**TASK INPUTS**
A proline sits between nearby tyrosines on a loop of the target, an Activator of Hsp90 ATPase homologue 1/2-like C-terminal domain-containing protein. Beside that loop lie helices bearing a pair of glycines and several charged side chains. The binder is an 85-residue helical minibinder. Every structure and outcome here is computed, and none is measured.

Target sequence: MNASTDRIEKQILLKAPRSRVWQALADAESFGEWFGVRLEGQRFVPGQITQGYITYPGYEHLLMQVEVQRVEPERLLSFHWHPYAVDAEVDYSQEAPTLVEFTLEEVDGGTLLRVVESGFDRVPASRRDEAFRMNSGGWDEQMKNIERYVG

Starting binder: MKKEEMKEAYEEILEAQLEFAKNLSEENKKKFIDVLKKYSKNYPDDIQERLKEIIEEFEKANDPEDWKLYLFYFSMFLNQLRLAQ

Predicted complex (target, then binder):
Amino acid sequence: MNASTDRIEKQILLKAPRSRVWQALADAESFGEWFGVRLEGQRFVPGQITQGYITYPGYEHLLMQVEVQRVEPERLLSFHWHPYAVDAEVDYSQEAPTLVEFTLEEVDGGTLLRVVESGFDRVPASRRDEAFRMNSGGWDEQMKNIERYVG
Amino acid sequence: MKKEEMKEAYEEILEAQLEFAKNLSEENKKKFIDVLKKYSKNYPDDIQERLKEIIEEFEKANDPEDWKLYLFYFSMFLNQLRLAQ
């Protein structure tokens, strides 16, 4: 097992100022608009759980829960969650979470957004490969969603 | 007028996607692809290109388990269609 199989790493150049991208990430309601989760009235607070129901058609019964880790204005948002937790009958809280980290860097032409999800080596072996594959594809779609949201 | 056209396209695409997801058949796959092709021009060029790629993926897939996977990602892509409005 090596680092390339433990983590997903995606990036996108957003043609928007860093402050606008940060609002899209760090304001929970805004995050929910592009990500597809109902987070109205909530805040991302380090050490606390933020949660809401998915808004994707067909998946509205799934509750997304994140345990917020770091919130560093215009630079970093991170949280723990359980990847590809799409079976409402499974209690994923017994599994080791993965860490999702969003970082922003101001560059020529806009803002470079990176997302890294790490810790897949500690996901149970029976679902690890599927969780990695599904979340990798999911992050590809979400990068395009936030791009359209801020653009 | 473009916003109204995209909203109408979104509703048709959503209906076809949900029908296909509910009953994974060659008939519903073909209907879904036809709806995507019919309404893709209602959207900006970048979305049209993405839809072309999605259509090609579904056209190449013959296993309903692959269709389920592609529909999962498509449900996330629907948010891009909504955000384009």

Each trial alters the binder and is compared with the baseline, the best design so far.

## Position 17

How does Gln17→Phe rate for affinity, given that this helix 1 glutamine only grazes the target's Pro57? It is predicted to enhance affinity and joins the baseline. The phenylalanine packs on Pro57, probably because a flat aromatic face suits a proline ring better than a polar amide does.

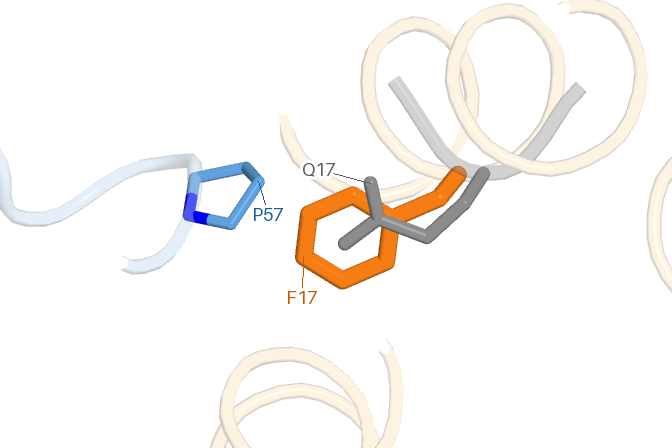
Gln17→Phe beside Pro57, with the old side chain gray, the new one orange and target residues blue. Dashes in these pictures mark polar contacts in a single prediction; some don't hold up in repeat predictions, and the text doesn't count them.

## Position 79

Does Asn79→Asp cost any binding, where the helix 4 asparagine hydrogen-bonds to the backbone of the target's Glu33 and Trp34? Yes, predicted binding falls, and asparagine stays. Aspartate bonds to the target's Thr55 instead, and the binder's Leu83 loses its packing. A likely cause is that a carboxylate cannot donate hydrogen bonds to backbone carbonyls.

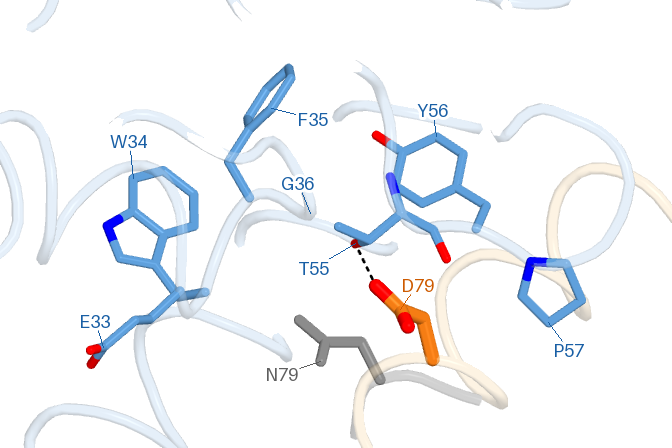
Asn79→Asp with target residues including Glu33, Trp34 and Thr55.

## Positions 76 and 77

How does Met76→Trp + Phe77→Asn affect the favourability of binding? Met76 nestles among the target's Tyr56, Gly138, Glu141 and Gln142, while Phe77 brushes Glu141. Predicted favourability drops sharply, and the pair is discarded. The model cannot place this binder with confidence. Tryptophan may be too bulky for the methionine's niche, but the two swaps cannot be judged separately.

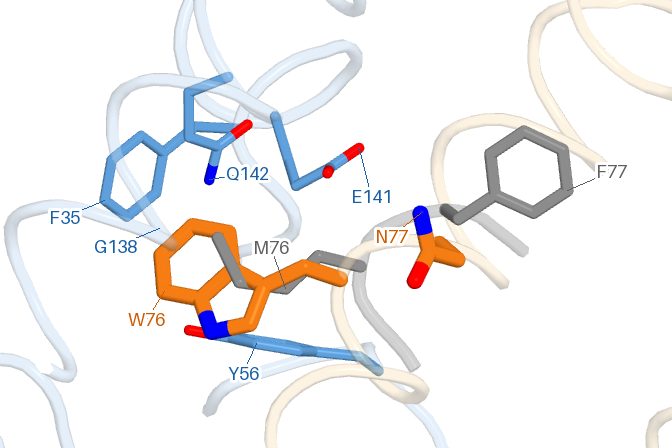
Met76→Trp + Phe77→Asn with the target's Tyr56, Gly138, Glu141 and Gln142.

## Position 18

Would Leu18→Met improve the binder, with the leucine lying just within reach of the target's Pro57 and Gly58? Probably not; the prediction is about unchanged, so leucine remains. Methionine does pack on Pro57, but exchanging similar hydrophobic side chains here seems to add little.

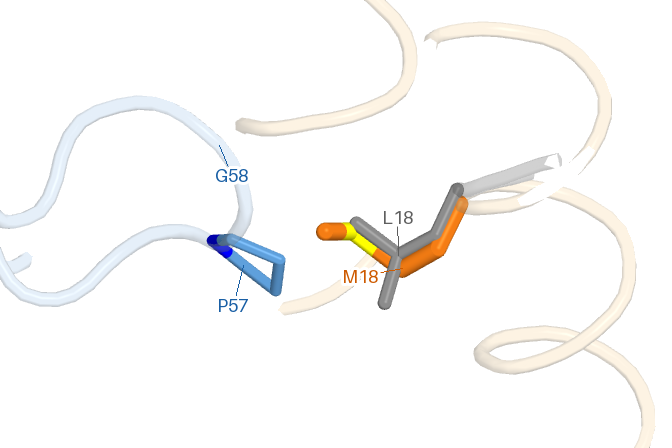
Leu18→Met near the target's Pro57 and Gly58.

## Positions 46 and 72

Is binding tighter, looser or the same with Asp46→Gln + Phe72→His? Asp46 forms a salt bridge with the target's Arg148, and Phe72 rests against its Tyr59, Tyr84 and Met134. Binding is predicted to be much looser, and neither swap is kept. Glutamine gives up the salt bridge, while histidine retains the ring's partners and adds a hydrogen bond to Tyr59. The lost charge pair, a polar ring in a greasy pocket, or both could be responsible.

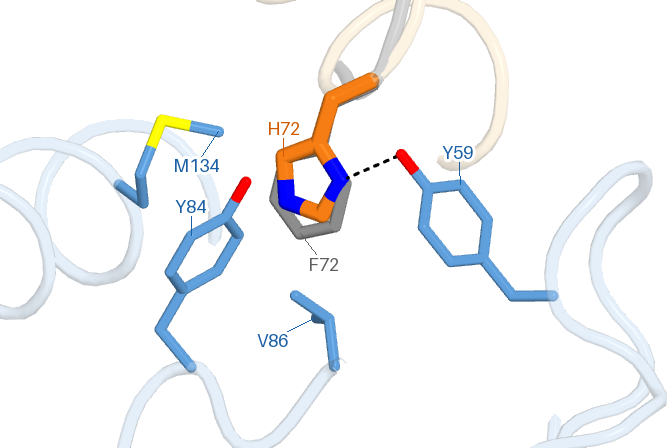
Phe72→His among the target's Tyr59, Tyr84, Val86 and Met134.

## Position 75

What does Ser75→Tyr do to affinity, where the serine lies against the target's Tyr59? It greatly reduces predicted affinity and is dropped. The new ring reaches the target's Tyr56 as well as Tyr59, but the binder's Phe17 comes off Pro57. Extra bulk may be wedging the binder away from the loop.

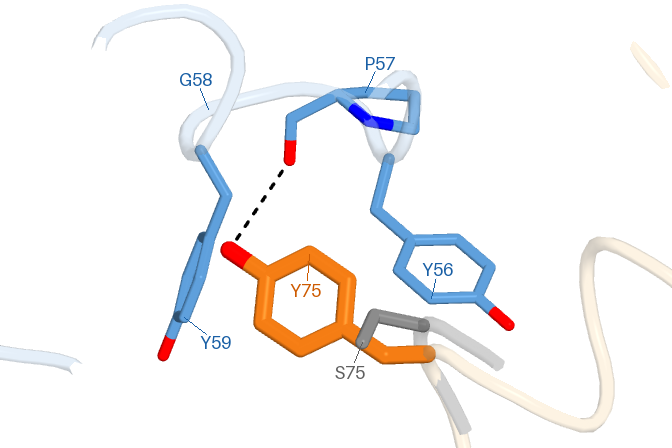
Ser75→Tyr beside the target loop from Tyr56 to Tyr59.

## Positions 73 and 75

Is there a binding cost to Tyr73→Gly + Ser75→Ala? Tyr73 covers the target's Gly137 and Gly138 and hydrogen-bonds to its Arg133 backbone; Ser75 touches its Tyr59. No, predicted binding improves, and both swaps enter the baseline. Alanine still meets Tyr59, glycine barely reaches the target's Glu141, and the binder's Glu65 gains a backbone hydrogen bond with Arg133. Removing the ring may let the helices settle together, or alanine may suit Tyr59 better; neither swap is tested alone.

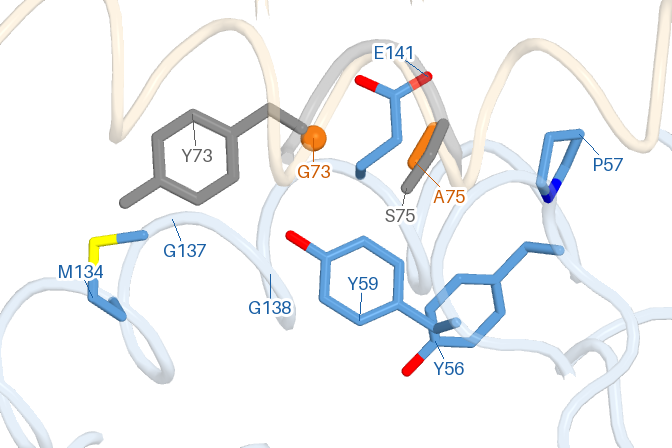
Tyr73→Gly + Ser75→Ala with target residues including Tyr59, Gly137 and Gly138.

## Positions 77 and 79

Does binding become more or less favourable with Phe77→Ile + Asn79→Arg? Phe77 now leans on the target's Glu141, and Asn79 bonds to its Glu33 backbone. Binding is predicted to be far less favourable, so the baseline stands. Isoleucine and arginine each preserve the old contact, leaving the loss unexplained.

**TO DO**
Give the listing above again in its entirety, exactly as written and free of images.

**RESPONSE TO THE TASK**
A proline sits between nearby tyrosines on a loop of the target, an Activator of Hsp90 ATPase homologue 1/2-like C-terminal domain-containing protein. Beside that loop lie helices bearing a pair of glycines and several charged side chains. The binder is an 85-residue helical minibinder. Every structure and outcome here is computed, and none is measured.

Target sequence: MNASTDRIEKQILLKAPRSRVWQALADAESFGEWFGVRLEGQRFVPGQITQGYITYPGYEHLLMQVEVQRVEPERLLSFHWHPYAVDAEVDYSQEAPTLVEFTLEEVDGGTLLRVVESGFDRVPASRRDEAFRMNSGGWDEQMKNIERYVG

Starting binder: MKKEEMKEAYEEILEAQLEFAKNLSEENKKKFIDVLKKYSKNYPDDIQERLKEIIEEFEKANDPEDWKLYLFYFSMFLNQLRLAQ

Predicted complex (target, then binder):
Amino acid sequence: MNASTDRIEKQILLKAPRSRVWQALADAESFGEWFGVRLEGQRFVPGQITQGYITYPGYEHLLMQVEVQRVEPERLLSFHWHPYAVDAEVDYSQEAPTLVEFTLEEVDGGTLLRVVESGFDRVPASRRDEAFRMNSGGWDEQMKNIERYVG
Amino acid sequence: MKKEEMKEAYEEILEAQLEFAKNLSEENKKKFIDVLKKYSKNYPDDIQERLKEIIEEFEKANDPEDWKLYLFYFSMFLNQLRLAQ
């Protein structure tokens, strides 16, 4: 097992100022608009759980829960969650979470957004490969969603 | 007028996607692809290109388990269609 199989790493150049991208990430309601989760009235607070129901058609019964880790204005948002937790009958809280980290860097032409999800080596072996594959594809779609949201 | 056209396209695409997801058949796959092709021009060029790629993926897939996977990602892509409005 090596680092390339433990983590997903995606990036996108957003043609928007860093402050606008940060609002899209760090304001929970805004995050929910592009990500597809109902987070109205909530805040991302380090050490606390933020949660809401998915808004994707067909998946509205799934509750997304994140345990917020770091919130560093215009630079970093991170949280723990359980990847590809799409079976409402499974209690994923017994599994080791993965860490999702969003970082922003101001560059020529806009803002470079990176997302890294790490810790897949500690996901149970029976679902690890599927969780990695599904979340990798999911992050590809979400990068395009936030791009359209801020653009 | 473009916003109204995209909203109408979104509703048709959503209906076809949900029908296909509910009953994974060659008939519903073909209907879904036809709806995507019919309404893709209602959207900006970048979305049209993405839809072309999605259509090609579904056209190449013959296993309903692959269709389920592609529909999962498509449900996330629907948010891009909504955000384009």

Each trial alters the binder and is compared with the baseline, the best design so far.

## Position 17

How does Gln17→Phe rate for affinity, given that this helix 1 glutamine only grazes the target's Pro57? It is predicted to enhance affinity and joins the baseline. The phenylalanine packs on Pro57, probably because a flat aromatic face suits a proline ring better than a polar amide does.

Gln17→Phe beside Pro57, with the old side chain gray, the new one orange and target residues blue. Dashes in these pictures mark polar contacts in a single prediction; some don't hold up in repeat predictions, and the text doesn't count them.

## Position 79

Does Asn79→Asp cost any binding, where the helix 4 asparagine hydrogen-bonds to the backbone of the target's Glu33 and Trp34? Yes, predicted binding falls, and asparagine stays. Aspartate bonds to the target's Thr55 instead, and the binder's Leu83 loses its packing. A likely cause is that a carboxylate cannot donate hydrogen bonds to backbone carbonyls.

Asn79→Asp with target residues including Glu33, Trp34 and Thr55.

## Positions 76 and 77

How does Met76→Trp + Phe77→Asn affect the favourability of binding? Met76 nestles among the target's Tyr56, Gly138, Glu141 and Gln142, while Phe77 brushes Glu141. Predicted favourability drops sharply, and the pair is discarded. The model cannot place this binder with confidence. Tryptophan may be too bulky for the methionine's niche, but the two swaps cannot be judged separately.

Met76→Trp + Phe77→Asn with the target's Tyr56, Gly138, Glu141 and Gln142.

## Position 18

Would Leu18→Met improve the binder, with the leucine lying just within reach of the target's Pro57 and Gly58? Probably not; the prediction is about unchanged, so leucine remains. Methionine does pack on Pro57, but exchanging similar hydrophobic side chains here seems to add little.

Leu18→Met near the target's Pro57 and Gly58.

## Positions 46 and 72

Is binding tighter, looser or the same with Asp46→Gln + Phe72→His? Asp46 forms a salt bridge with the target's Arg148, and Phe72 rests against its Tyr59, Tyr84 and Met134. Binding is predicted to be much looser, and neither swap is kept. Glutamine gives up the salt bridge, while histidine retains the ring's partners and adds a hydrogen bond to Tyr59. The lost charge pair, a polar ring in a greasy pocket, or both could be responsible.

Phe72→His among the target's Tyr59, Tyr84, Val86 and Met134.

## Position 75

What does Ser75→Tyr do to affinity, where the serine lies against the target's Tyr59? It greatly reduces predicted affinity and is dropped. The new ring reaches the target's Tyr56 as well as Tyr59, but the binder's Phe17 comes off Pro57. Extra bulk may be wedging the binder away from the loop.

Ser75→Tyr beside the target loop from Tyr56 to Tyr59.

## Positions 73 and 75

Is there a binding cost to Tyr73→Gly + Ser75→Ala? Tyr73 covers the target's Gly137 and Gly138 and hydrogen-bonds to its Arg133 backbone; Ser75 touches its Tyr59. No, predicted binding improves, and both swaps enter the baseline. Alanine still meets Tyr59, glycine barely reaches the target's Glu141, and the binder's Glu65 gains a backbone hydrogen bond with Arg133. Removing the ring may let the helices settle together, or alanine may suit Tyr59 better; neither swap is tested alone.

Tyr73→Gly + Ser75→Ala with target residues including Tyr59, Gly137 and Gly138.

## Positions 77 and 79

Does binding become more or less favourable with Phe77→Ile + Asn79→Arg? Phe77 now leans on the target's Glu141, and Asn79 bonds to its Glu33 backbone. Binding is predicted to be far less favourable, so the baseline stands. Isoleucine and arginine each preserve the old contact, leaving the loss unexplained.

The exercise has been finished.